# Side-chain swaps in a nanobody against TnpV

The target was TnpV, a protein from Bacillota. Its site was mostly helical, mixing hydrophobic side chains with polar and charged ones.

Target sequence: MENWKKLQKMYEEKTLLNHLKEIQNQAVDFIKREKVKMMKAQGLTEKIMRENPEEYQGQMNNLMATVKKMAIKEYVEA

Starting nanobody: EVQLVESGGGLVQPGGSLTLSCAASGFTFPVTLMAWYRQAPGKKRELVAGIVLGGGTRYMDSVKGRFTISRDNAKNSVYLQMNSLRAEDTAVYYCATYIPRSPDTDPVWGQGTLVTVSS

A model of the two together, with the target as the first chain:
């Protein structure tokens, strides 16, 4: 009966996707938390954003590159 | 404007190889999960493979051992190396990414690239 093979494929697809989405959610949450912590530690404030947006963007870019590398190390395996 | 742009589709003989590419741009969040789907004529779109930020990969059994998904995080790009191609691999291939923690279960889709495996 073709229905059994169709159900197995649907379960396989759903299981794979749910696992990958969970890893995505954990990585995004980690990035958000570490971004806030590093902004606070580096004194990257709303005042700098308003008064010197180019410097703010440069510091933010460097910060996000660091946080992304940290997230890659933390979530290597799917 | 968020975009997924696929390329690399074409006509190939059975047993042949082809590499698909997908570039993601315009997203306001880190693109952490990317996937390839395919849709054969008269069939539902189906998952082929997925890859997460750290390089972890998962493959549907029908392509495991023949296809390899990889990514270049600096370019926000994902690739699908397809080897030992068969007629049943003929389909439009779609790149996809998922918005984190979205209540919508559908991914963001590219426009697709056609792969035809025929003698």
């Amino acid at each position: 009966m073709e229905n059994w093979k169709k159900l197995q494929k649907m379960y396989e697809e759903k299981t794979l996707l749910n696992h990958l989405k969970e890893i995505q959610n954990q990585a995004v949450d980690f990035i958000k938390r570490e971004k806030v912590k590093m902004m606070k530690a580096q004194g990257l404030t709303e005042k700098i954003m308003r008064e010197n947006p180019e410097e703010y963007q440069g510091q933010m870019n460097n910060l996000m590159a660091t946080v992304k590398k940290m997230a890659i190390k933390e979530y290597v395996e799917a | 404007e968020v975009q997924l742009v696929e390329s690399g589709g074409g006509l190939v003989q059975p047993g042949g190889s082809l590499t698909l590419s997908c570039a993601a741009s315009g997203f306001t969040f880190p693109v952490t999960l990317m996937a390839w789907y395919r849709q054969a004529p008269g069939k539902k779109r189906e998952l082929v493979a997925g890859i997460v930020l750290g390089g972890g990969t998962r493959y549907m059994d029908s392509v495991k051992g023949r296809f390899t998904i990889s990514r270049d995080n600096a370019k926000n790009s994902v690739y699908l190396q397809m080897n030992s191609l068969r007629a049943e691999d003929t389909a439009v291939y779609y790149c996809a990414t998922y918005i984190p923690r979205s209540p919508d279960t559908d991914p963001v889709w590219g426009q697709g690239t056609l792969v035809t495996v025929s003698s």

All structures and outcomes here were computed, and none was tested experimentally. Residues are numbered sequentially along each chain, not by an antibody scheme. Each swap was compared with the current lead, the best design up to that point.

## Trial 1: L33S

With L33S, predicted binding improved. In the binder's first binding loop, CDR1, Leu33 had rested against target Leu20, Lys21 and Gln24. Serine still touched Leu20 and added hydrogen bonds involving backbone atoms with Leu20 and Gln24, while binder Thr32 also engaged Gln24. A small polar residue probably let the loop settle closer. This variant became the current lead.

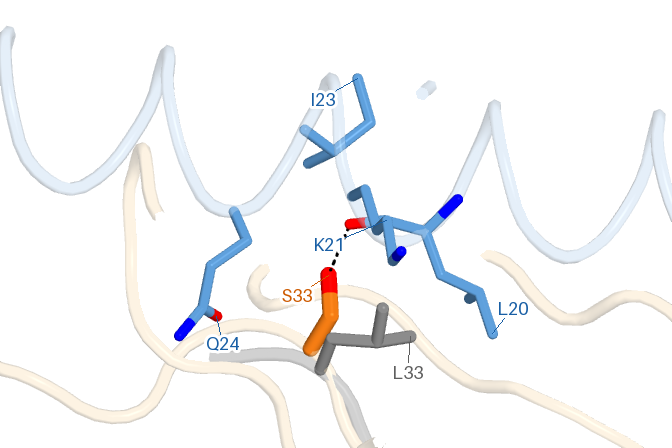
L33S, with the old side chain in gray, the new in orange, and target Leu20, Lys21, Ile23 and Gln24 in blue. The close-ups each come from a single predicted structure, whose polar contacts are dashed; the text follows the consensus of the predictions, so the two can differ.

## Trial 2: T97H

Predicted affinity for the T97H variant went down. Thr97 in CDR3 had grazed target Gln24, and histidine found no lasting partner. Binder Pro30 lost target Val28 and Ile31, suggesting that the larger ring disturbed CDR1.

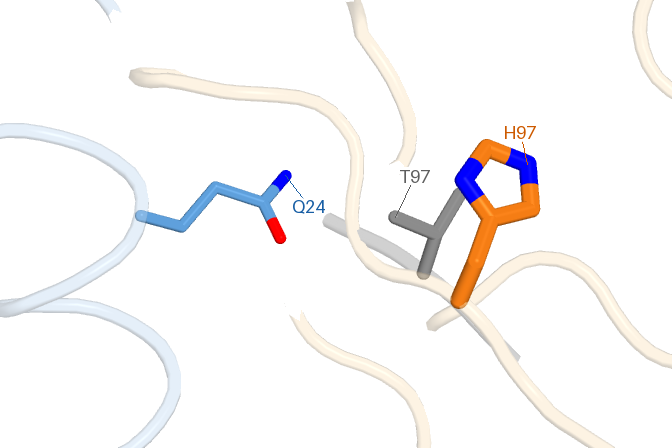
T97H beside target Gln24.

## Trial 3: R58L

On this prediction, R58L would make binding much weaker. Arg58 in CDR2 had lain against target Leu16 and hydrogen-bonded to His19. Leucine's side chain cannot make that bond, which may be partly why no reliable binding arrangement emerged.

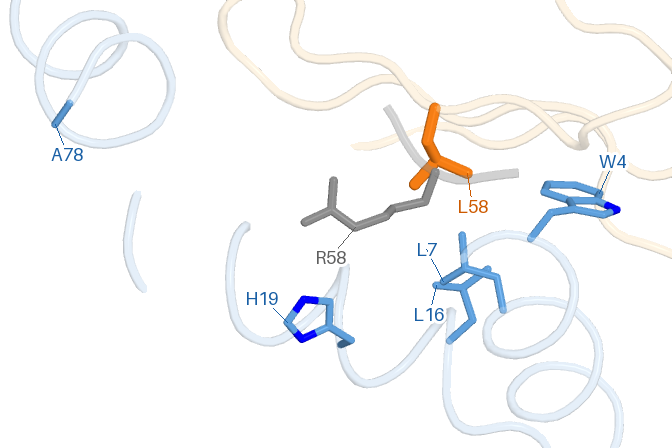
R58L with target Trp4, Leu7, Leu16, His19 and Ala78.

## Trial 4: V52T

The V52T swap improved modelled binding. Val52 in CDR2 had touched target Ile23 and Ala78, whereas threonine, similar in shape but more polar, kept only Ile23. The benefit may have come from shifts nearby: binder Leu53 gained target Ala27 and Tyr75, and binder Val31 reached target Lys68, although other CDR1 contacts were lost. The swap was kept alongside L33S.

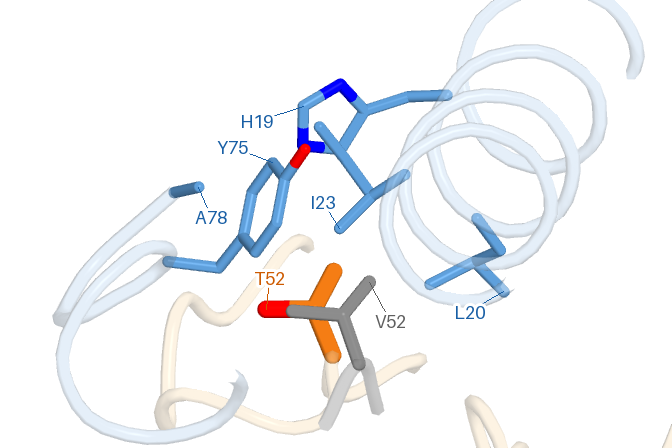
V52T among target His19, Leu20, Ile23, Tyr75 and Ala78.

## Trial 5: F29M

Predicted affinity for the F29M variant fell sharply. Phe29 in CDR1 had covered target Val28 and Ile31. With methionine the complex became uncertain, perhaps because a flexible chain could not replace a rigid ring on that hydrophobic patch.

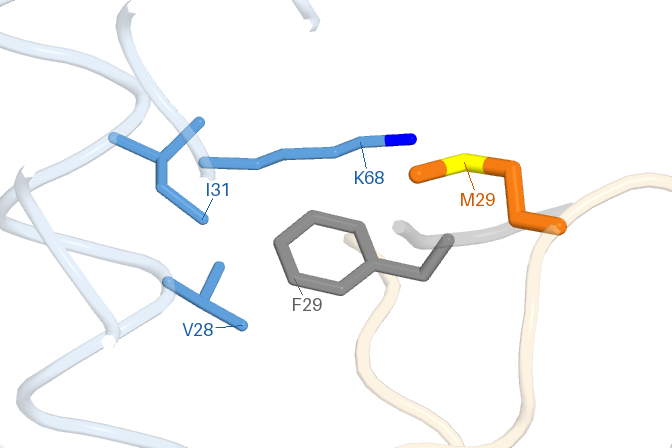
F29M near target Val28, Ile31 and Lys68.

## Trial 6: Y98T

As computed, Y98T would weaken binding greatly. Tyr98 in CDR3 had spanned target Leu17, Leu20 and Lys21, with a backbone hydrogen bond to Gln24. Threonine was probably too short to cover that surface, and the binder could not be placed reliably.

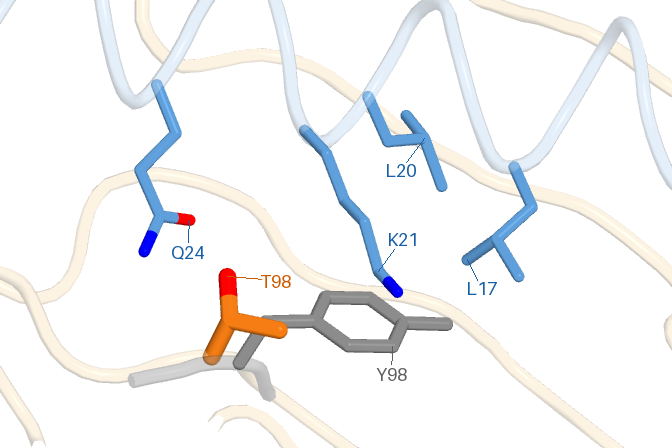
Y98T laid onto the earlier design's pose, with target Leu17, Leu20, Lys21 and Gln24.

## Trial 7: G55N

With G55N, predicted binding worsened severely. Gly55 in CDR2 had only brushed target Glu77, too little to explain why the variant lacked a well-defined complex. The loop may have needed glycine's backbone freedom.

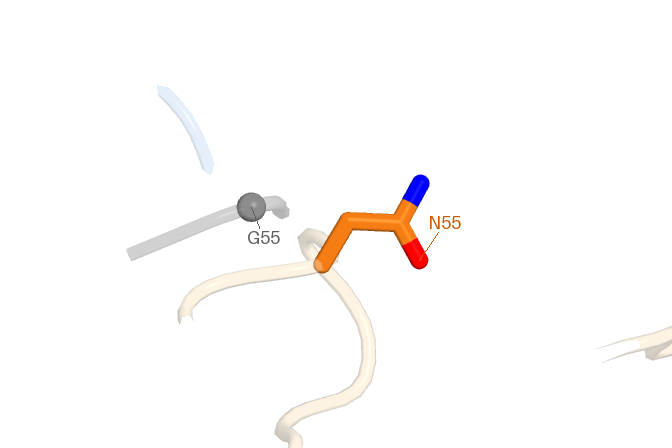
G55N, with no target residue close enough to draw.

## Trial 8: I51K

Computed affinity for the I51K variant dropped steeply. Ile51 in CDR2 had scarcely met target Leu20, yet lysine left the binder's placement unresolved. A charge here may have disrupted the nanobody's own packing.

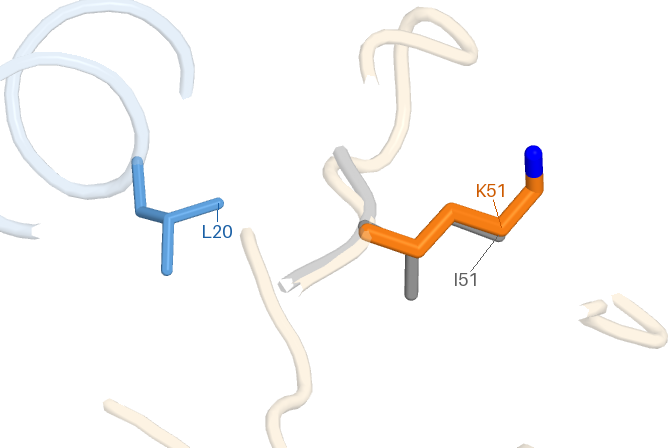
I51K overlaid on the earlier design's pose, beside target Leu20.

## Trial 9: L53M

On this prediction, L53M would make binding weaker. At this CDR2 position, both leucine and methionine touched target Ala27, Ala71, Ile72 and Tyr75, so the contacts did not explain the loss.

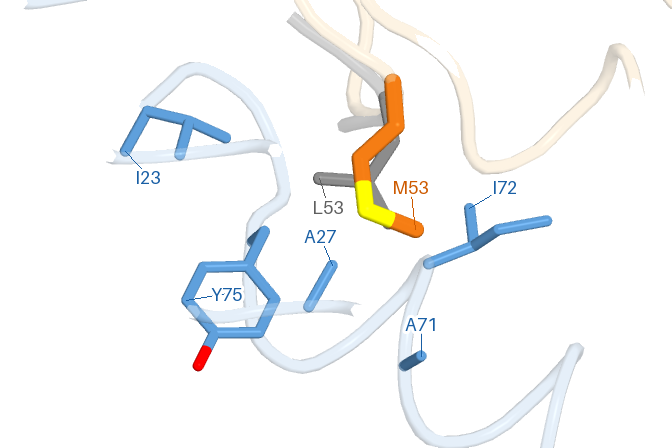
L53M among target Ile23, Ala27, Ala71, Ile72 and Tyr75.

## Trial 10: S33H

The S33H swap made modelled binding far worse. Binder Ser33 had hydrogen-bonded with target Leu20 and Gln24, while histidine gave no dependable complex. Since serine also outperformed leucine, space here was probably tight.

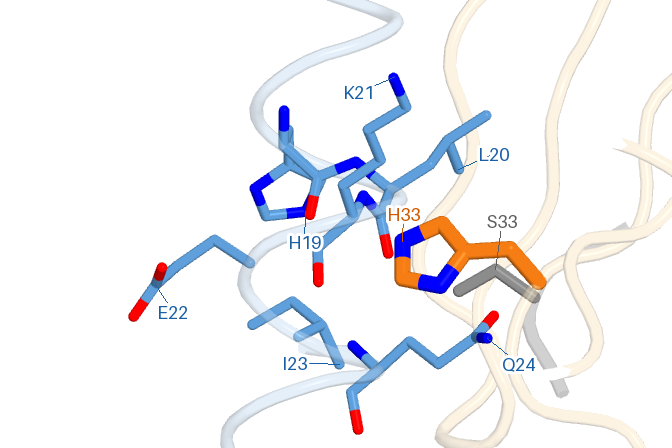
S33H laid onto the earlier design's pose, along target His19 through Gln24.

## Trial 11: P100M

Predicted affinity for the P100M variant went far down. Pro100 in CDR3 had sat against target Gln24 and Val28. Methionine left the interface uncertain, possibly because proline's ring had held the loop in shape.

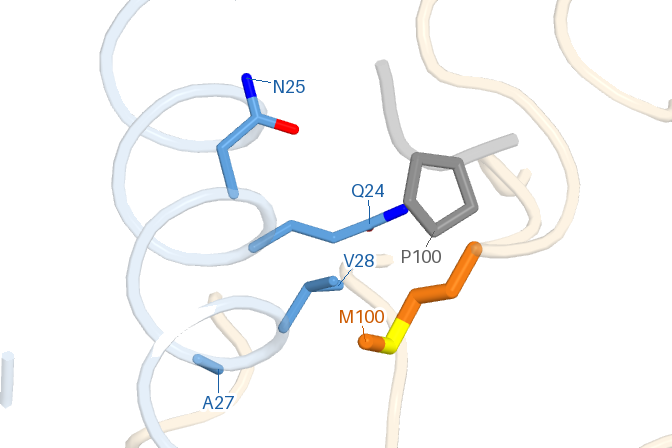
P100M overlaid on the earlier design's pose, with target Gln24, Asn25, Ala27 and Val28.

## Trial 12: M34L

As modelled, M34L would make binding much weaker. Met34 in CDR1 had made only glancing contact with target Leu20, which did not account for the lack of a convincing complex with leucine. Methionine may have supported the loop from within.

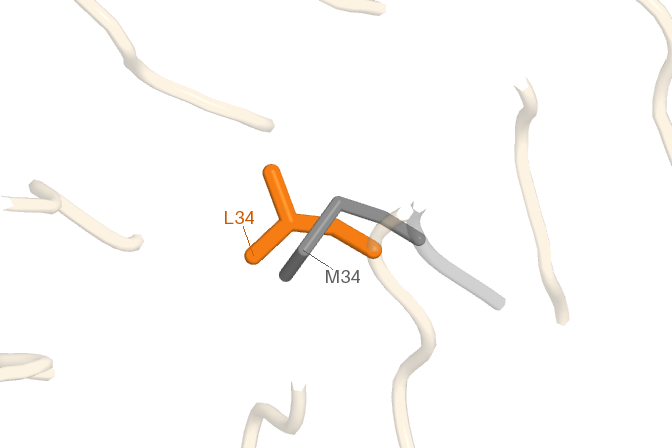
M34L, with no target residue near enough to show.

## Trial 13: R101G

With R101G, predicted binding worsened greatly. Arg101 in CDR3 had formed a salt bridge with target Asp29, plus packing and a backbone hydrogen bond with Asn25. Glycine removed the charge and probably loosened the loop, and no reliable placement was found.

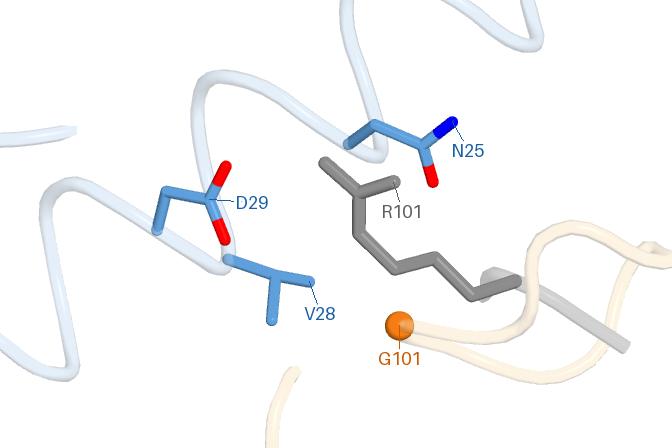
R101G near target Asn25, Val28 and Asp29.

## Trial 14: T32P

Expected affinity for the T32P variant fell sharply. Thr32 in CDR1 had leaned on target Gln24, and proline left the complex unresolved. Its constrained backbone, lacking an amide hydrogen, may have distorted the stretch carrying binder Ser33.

Directions.
From the entries above, copy each line holding "among".

Reply to the exercise.
V52T among target His19, Leu20, Ile23, Tyr75 and Ala78.
L53M among target Ile23, Ala27, Ala71, Ile72 and Tyr75.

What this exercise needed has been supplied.